Netflix promised us more monkeys and now it’s delivered yet another member of its Simian Army — the streaming media giant has open-sourced the code for Security Monkey, the tool it has used internally since 2011 to keep tabs on and evaluate security-related changes to its Amazon Web Services configurations.
For years, Netflix, probably AWS’s highest-profile customer, has augmented Amazon’s own services with its own tools and capabilities and has open sourced many of them. Chaos Monkey, which shuts down malfunctioning cloud resources in an orderly way so the application can keep running, has proven very popular, for example.
The Security Monkeym which Netflix started using to monitor a limited number of AWS services, has grown to handle Netflix’ growing use of more services.
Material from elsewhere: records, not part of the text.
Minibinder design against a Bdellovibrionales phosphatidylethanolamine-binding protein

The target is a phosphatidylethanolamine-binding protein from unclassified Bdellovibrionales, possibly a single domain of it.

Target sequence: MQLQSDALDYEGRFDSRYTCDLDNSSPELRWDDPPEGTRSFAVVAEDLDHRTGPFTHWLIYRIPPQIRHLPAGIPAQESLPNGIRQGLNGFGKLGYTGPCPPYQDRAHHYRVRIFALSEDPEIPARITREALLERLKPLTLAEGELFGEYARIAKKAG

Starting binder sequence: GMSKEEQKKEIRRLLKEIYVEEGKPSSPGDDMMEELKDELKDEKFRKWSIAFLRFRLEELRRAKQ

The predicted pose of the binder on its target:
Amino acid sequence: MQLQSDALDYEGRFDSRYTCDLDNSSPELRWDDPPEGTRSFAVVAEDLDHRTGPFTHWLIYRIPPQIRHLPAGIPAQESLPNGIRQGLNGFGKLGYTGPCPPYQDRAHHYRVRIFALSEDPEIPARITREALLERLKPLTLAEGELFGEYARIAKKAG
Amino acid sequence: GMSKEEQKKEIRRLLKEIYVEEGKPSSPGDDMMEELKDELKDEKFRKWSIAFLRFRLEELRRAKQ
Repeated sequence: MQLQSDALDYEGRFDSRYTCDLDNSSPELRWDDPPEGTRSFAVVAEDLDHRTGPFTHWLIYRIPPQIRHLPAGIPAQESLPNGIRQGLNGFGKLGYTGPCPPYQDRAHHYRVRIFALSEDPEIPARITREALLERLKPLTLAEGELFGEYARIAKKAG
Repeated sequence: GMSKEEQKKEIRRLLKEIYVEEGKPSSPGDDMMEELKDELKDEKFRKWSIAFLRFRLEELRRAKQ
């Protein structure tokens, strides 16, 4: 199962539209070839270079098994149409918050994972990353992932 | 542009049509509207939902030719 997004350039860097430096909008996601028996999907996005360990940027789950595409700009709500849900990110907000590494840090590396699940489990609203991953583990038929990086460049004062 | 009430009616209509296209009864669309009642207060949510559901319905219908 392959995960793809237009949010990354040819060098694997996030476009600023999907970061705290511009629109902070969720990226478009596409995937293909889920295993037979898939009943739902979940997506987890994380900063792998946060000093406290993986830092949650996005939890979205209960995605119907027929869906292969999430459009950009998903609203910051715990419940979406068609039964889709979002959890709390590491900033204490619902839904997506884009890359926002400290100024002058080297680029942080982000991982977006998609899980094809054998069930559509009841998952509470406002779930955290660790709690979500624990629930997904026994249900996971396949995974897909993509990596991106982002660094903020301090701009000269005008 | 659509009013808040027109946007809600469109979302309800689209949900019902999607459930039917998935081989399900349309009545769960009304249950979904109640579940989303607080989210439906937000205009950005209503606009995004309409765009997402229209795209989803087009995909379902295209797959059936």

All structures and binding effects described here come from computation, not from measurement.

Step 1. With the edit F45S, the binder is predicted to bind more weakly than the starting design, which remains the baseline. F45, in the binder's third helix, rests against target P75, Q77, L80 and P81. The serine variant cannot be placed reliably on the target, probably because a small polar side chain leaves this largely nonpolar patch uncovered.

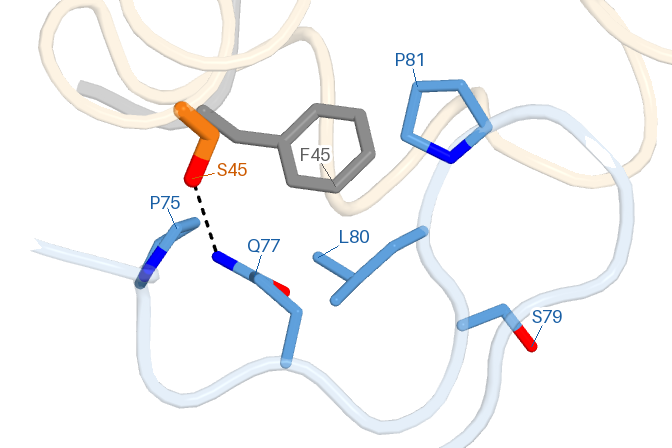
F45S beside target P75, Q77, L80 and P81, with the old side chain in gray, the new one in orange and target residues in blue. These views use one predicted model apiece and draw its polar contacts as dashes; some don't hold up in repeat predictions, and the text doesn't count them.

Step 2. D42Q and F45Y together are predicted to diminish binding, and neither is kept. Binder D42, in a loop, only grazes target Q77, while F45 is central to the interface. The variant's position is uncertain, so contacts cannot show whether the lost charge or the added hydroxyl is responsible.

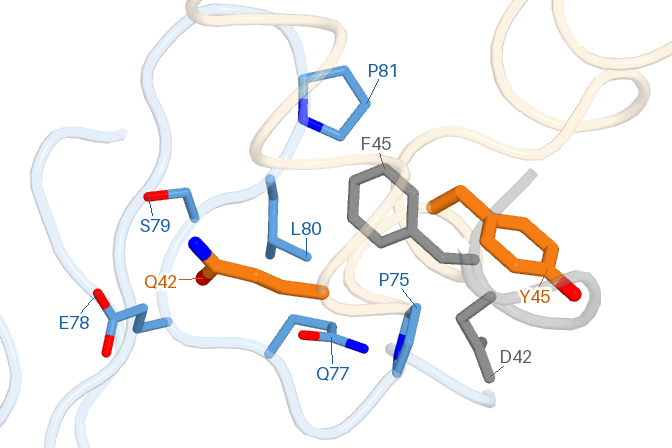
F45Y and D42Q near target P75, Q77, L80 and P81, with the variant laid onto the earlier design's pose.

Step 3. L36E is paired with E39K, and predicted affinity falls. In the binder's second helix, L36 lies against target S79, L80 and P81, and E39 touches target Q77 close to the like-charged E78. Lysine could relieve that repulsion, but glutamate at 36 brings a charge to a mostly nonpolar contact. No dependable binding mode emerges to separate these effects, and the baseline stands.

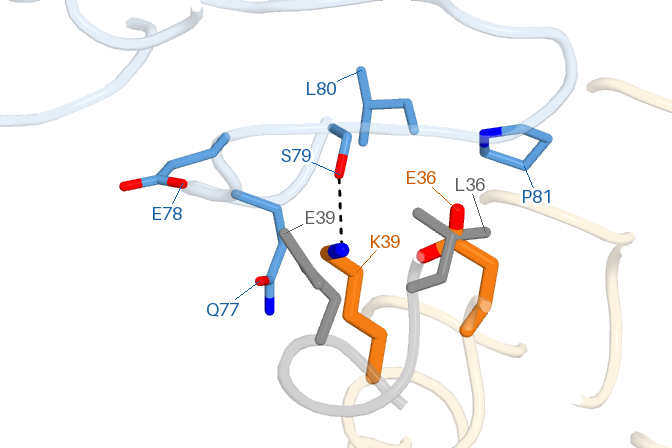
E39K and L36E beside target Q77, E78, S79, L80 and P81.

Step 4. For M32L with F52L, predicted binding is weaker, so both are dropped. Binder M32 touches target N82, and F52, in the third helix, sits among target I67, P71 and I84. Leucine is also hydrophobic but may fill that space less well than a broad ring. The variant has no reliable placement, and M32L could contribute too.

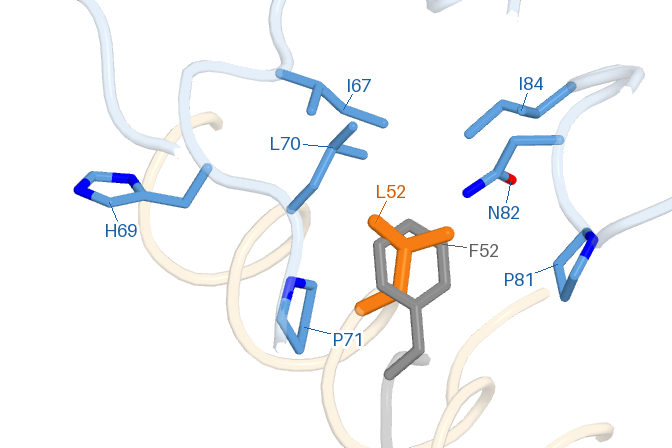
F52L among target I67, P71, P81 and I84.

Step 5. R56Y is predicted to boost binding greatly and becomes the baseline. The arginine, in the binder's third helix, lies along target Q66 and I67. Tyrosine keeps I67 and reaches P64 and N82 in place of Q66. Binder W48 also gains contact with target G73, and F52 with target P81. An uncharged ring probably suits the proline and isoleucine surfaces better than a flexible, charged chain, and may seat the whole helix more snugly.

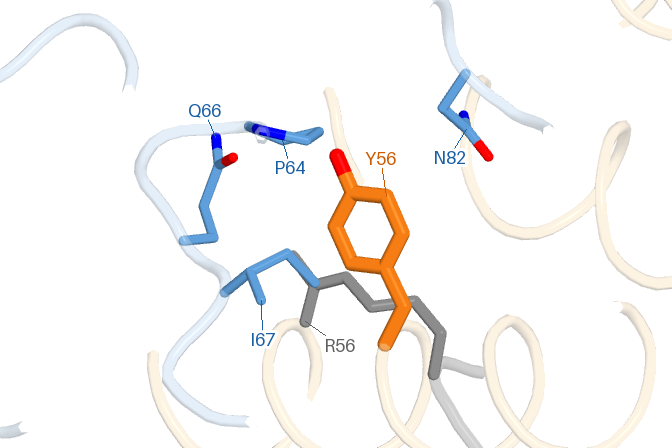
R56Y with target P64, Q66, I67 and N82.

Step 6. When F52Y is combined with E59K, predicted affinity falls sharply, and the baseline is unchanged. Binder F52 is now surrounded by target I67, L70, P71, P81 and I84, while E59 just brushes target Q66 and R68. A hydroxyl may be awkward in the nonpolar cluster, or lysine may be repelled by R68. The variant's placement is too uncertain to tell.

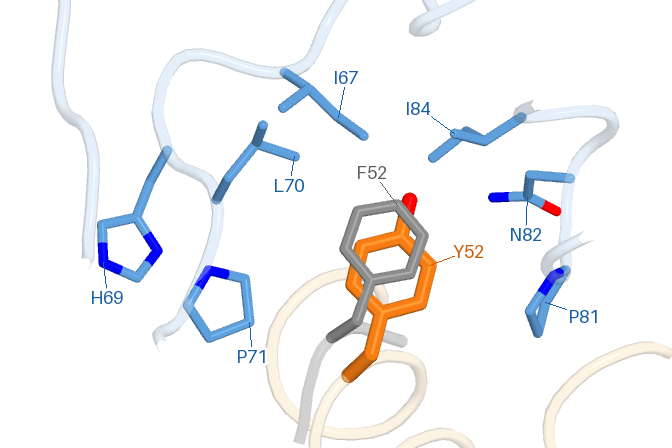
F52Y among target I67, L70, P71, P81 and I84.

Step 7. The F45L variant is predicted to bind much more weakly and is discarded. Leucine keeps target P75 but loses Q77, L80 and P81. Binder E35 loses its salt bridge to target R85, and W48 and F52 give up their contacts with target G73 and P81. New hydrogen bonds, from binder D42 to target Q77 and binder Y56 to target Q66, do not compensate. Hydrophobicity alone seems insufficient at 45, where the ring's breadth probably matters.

It performs several functions: (1) it keeps tabs on Amazon S3 storage, identity access management (IAM) and EC2 compute workloads to detect and record changes to those configurations; (2) it notifies the designated user or users about those changes; and (3) it follows business rules set to run a configuration and assesses risks associated with that configuration.
Netflix acknowledged that Security Monkey overlaps somewhat with some AWS services that came later — specifically CloudTrail and Trusted Advisor — but said it provides its own unique value.
While CloudTrail “provides verbose data on API calls” it has no sense of state in terms of how a particular configuration item changes over time. Security Monkey fills that gap, according to the Netflix Tech Blog. And Trusted Advisor, a premium (read “paid”) Amazon service runs security checks, but will not allow customers to build their own custom checks, which Security Monkey facilitates.